**TASK BRIEF:** Search the entries for lines that contain the word "aspartate", and report each one found.

─── DATA UNDER STUDY ───

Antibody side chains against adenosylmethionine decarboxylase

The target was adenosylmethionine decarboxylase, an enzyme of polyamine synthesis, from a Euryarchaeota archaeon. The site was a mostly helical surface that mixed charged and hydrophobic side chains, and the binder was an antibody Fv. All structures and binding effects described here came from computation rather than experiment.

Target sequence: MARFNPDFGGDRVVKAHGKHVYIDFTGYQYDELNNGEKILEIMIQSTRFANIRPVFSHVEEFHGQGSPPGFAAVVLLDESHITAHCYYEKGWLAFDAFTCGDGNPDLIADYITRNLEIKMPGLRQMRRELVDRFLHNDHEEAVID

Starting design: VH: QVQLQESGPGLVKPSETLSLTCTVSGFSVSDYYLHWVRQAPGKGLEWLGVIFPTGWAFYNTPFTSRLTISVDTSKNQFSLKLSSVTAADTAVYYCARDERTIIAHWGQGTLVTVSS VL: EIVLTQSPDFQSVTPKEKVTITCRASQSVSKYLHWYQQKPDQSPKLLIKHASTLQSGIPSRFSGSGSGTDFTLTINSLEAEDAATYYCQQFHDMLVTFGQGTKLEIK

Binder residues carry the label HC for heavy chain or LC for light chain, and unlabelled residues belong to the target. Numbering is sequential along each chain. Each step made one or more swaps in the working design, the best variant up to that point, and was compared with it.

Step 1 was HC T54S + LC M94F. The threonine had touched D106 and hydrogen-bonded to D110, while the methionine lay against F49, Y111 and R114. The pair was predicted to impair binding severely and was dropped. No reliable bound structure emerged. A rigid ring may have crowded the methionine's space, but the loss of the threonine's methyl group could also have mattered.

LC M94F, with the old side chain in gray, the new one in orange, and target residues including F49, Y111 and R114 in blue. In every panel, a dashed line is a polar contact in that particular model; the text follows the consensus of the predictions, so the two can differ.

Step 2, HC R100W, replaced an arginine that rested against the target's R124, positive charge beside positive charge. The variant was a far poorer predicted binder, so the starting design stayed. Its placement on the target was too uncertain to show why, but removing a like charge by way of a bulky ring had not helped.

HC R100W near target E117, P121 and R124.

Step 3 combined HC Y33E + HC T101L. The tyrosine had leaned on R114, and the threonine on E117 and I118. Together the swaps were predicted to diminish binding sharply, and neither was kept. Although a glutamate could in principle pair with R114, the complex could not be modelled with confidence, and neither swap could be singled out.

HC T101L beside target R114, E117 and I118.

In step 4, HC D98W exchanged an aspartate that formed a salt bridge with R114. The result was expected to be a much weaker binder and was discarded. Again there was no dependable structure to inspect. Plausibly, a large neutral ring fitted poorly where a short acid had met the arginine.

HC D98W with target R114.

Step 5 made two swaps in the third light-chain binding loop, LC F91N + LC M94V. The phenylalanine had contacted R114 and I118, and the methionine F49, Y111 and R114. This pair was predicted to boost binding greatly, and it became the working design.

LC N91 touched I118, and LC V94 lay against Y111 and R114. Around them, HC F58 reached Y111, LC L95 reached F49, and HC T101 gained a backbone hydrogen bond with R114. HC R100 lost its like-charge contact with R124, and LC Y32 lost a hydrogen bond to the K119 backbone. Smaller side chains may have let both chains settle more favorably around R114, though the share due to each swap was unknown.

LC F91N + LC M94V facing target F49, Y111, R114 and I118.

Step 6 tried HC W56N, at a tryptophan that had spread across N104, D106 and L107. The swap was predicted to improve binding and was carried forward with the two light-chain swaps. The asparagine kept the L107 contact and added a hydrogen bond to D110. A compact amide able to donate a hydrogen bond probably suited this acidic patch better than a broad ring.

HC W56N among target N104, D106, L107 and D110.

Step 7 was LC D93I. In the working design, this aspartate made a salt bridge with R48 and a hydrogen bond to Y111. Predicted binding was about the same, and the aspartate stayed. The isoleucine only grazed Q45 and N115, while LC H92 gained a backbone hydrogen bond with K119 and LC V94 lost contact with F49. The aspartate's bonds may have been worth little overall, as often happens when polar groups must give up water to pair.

───

**ANSWER TO THIS PROBLEM:**
In step 4, HC D98W exchanged an aspartate that formed a salt bridge with R114. The result was expected to be a much weaker binder and was discarded. Again there was no dependable structure to inspect. Plausibly, a large neutral ring fitted poorly where a short acid had met the arginine.
Step 7 was LC D93I. In the working design, this aspartate made a salt bridge with R48 and a hydrogen bond to Y111. Predicted binding was about the same, and the aspartate stayed. The isoleucine only grazed Q45 and N115, while LC H92 gained a backbone hydrogen bond with K119 and LC V94 lost contact with F49. The aspartate's bonds may have been worth little overall, as often happens when polar groups must give up water to pair.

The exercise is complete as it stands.